The besieging forces were commanded by King Frederick William II of Prussia, whose army numbered about 25,000 and 179 guns, with a Russian army of about 65,000 and 74 guns under Johann Hermann von Fersen. Another estimate gives the Prussian size at 30,000 and the Russian, at 13,000.

==Siege==
The attackers decided to delay their assault, waiting for heavy artillery. They launched their first attack on 27 July in the direction of Wola, but were pushed back by a division under Prince Józef Poniatowski. To relieve the pressure of the siege, Kościuszko ordered the Uprising in Greater Poland, which succeeded in disrupting the Prussian forces. Kościuszko became more radical in his political influence, endorsing the Polish Jacobins to gather more popular support. The second assault by the besieging Prussian and Russian armies on 26 to 28 August was also defeated, and with the spreading of unrest in Greater Poland, Frederick William II ordered his forces to end the siege and withdraw. The Prussians would retreat to the Bzura river, while the Russians, under von Fersen, would camp near the southern Pilica river region.

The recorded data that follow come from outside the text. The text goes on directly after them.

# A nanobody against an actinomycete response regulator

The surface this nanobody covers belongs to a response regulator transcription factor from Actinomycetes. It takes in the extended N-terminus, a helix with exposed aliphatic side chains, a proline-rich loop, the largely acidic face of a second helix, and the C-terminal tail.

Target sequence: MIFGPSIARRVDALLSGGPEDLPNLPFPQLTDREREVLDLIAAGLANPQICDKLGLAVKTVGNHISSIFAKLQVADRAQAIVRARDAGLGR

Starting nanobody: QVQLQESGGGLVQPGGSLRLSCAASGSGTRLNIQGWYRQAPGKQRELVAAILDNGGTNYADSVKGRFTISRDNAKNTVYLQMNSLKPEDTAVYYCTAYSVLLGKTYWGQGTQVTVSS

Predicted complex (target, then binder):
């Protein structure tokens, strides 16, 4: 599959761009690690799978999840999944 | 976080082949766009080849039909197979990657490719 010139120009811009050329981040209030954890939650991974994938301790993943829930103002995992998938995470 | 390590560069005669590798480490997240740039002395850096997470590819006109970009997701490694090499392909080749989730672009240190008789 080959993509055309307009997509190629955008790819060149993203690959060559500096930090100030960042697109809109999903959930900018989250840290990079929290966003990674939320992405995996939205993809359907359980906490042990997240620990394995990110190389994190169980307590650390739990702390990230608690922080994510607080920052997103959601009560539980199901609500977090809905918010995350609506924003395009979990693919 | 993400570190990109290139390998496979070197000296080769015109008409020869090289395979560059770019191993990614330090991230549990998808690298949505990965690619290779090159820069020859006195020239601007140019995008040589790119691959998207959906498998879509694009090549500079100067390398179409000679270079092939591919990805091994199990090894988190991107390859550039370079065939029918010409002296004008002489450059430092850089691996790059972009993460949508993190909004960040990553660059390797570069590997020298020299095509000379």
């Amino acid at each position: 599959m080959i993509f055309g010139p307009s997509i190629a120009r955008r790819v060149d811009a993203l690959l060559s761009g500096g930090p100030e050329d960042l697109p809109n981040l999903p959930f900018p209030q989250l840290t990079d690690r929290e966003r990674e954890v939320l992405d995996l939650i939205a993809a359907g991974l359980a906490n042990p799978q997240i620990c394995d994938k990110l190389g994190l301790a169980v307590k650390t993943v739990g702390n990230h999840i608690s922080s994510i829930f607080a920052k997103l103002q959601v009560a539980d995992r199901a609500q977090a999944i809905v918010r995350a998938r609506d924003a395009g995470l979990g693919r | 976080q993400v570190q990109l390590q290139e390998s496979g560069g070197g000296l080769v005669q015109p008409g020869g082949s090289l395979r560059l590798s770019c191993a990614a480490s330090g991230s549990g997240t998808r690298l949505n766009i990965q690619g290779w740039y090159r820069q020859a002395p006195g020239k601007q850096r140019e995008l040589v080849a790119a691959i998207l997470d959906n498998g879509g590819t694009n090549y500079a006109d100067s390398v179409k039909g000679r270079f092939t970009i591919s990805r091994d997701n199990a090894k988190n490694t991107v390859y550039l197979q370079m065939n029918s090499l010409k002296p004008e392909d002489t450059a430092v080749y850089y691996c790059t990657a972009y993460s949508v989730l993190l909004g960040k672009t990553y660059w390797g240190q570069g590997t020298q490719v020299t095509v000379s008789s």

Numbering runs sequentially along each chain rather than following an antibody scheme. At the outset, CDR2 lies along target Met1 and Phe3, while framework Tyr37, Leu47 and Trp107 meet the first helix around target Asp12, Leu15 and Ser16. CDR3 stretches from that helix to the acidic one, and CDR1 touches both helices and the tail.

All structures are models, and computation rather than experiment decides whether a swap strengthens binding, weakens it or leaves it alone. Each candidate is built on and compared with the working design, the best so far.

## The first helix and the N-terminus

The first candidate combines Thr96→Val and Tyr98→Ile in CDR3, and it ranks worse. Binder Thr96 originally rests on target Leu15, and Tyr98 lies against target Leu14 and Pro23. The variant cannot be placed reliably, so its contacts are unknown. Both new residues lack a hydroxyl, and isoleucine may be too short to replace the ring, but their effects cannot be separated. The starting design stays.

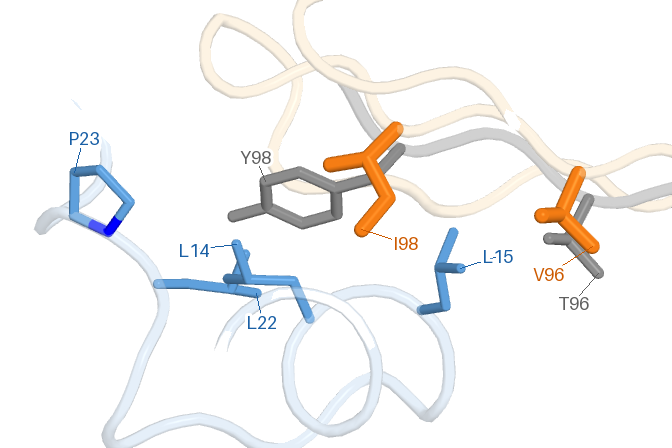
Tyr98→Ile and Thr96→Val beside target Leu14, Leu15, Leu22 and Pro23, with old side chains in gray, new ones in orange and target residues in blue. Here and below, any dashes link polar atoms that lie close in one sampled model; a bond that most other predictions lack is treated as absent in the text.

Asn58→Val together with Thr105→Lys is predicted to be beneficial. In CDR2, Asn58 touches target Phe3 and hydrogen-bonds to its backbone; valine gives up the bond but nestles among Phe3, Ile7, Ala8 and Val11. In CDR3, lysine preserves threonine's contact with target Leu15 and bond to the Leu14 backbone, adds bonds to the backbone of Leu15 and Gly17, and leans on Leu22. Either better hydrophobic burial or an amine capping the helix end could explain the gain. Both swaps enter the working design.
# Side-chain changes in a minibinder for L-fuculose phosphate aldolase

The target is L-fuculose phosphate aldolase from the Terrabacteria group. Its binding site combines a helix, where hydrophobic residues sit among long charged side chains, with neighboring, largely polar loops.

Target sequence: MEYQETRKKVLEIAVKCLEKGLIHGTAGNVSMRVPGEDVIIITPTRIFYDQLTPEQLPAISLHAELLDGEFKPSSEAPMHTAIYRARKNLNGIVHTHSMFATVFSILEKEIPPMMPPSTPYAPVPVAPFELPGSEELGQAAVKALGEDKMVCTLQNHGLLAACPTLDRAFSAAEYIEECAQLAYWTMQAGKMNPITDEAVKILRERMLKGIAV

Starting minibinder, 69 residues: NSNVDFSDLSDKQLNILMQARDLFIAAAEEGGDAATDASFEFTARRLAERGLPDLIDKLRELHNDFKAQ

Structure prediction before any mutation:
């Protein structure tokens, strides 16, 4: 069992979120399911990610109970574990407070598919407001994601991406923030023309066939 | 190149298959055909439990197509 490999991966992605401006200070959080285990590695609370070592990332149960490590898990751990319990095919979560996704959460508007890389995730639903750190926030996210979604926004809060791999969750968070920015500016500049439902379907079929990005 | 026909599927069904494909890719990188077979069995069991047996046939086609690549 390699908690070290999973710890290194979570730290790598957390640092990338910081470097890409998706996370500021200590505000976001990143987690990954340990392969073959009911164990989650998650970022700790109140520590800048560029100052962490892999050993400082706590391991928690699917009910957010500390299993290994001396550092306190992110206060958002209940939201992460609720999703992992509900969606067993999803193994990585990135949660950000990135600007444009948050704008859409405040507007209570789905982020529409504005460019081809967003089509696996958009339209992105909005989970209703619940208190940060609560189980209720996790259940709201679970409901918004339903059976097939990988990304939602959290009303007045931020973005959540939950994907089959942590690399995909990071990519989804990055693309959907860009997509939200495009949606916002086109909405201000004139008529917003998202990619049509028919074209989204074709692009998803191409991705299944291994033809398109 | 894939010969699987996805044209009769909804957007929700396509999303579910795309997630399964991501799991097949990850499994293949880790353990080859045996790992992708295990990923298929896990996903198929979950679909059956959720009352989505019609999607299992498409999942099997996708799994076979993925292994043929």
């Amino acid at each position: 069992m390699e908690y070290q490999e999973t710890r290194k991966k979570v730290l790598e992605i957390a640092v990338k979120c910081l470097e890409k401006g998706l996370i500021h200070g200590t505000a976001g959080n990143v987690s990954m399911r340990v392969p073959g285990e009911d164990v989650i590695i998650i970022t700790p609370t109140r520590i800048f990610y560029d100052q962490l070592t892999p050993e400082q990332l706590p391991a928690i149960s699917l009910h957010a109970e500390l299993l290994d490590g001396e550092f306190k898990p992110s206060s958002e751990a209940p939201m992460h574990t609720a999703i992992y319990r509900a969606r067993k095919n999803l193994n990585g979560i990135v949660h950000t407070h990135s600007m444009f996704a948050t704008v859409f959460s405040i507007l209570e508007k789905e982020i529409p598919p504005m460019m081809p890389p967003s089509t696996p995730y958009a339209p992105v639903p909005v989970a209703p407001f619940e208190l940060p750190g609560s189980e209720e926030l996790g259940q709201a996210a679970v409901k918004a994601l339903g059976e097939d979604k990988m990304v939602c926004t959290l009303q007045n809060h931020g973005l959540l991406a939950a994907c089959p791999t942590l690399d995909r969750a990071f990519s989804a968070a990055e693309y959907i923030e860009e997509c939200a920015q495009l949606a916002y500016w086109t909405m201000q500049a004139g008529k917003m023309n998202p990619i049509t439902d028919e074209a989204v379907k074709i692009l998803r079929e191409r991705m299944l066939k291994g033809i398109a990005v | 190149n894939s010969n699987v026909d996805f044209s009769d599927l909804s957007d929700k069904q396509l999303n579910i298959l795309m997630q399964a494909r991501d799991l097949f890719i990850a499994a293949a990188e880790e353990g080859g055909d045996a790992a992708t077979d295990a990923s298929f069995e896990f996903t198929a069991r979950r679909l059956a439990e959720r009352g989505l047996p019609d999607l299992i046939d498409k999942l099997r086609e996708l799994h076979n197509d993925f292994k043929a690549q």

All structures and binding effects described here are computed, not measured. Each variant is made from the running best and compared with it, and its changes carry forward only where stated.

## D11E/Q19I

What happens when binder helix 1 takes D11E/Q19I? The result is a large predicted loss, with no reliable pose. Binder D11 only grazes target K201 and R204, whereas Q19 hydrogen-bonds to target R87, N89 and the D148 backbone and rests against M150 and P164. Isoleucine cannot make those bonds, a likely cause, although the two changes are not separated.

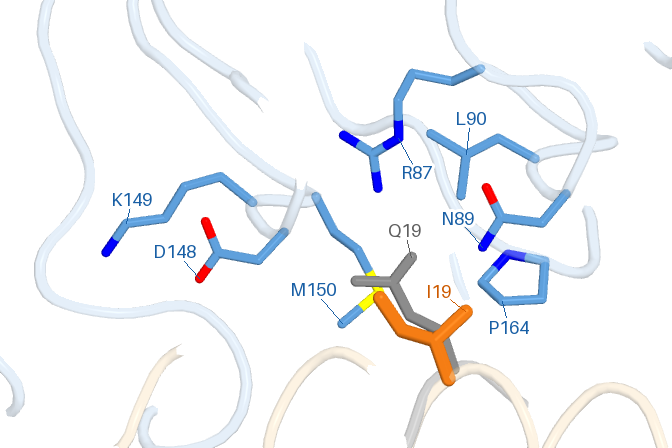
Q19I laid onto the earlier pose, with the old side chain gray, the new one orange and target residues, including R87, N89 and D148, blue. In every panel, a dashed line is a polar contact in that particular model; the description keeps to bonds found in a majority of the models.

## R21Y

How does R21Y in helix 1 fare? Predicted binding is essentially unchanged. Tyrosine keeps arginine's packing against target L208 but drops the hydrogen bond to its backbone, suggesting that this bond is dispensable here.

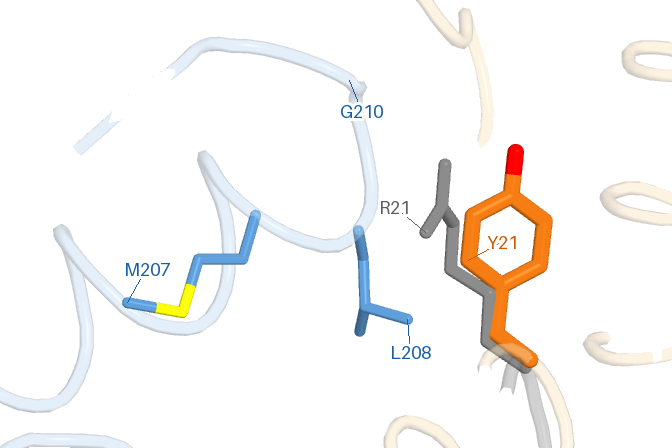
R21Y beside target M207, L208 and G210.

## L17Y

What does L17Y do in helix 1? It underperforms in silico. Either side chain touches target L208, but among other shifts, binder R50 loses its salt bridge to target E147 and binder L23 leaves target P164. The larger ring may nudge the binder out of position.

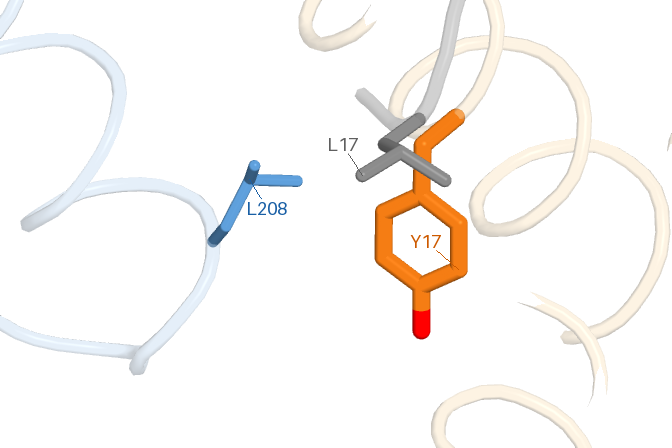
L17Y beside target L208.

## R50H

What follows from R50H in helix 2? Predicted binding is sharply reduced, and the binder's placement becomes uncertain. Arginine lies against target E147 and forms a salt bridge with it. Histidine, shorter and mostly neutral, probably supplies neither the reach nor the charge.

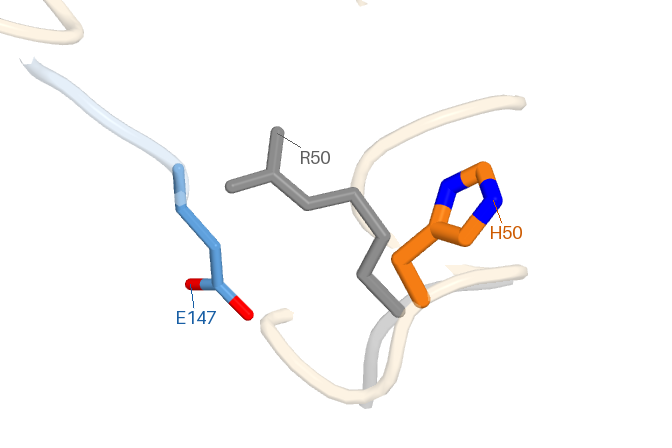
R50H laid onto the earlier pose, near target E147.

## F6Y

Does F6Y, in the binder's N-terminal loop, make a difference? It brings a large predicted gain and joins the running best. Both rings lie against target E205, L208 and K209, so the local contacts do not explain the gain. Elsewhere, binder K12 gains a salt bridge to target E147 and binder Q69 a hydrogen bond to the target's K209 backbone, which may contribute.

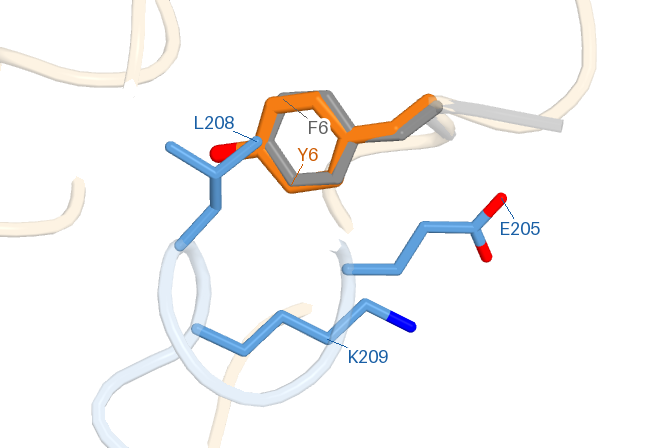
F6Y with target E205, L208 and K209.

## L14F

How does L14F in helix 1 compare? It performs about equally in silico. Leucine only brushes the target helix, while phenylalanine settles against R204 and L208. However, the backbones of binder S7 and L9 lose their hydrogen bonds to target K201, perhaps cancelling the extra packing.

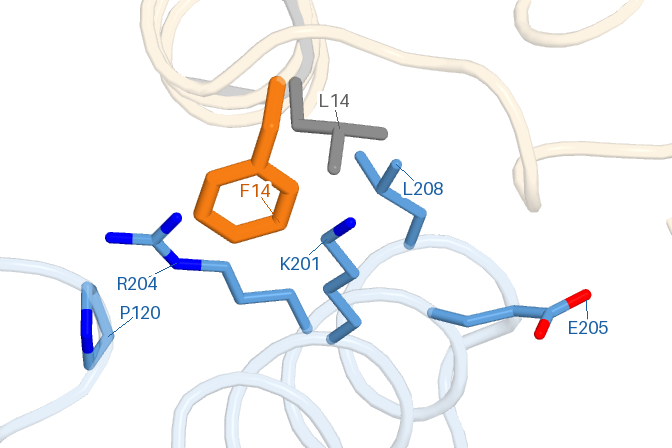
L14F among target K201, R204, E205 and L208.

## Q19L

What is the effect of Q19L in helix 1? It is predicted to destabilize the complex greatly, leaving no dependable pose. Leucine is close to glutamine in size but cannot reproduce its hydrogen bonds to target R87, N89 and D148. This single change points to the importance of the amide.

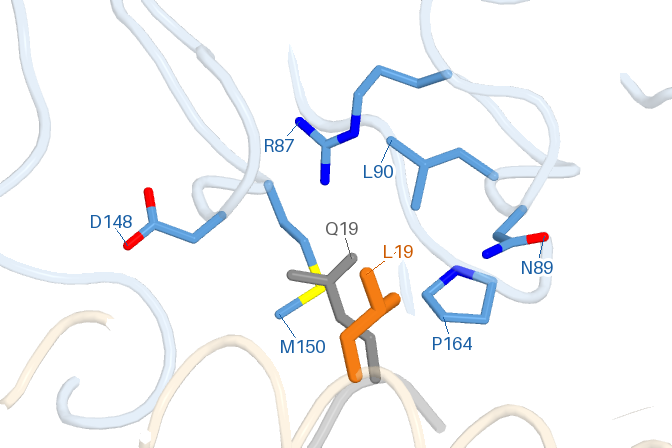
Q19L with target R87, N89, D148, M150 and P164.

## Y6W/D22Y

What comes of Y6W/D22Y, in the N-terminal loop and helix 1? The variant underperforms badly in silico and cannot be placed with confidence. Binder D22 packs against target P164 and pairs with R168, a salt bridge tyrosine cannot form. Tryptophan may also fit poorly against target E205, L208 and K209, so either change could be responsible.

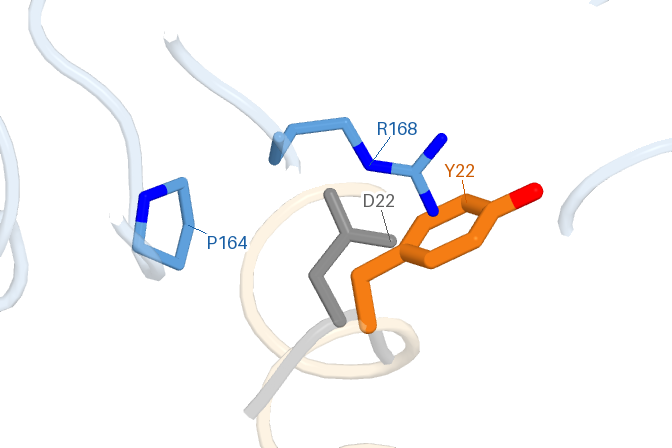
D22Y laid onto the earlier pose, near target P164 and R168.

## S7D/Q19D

The Polish victory at Warsaw is seen as one of the major accomplishments of Kościuszko, and one of the two greatest Polish victories in the Uprising, second to the success of the Greater Poland Uprising itself, which was inspired by the siege.

==Aftermath==
Despite this victory, the Uprising would soon end with Kościuszko's defeat at the Battle of Maciejowice in October followed by the bloody taking of Warsaw in November.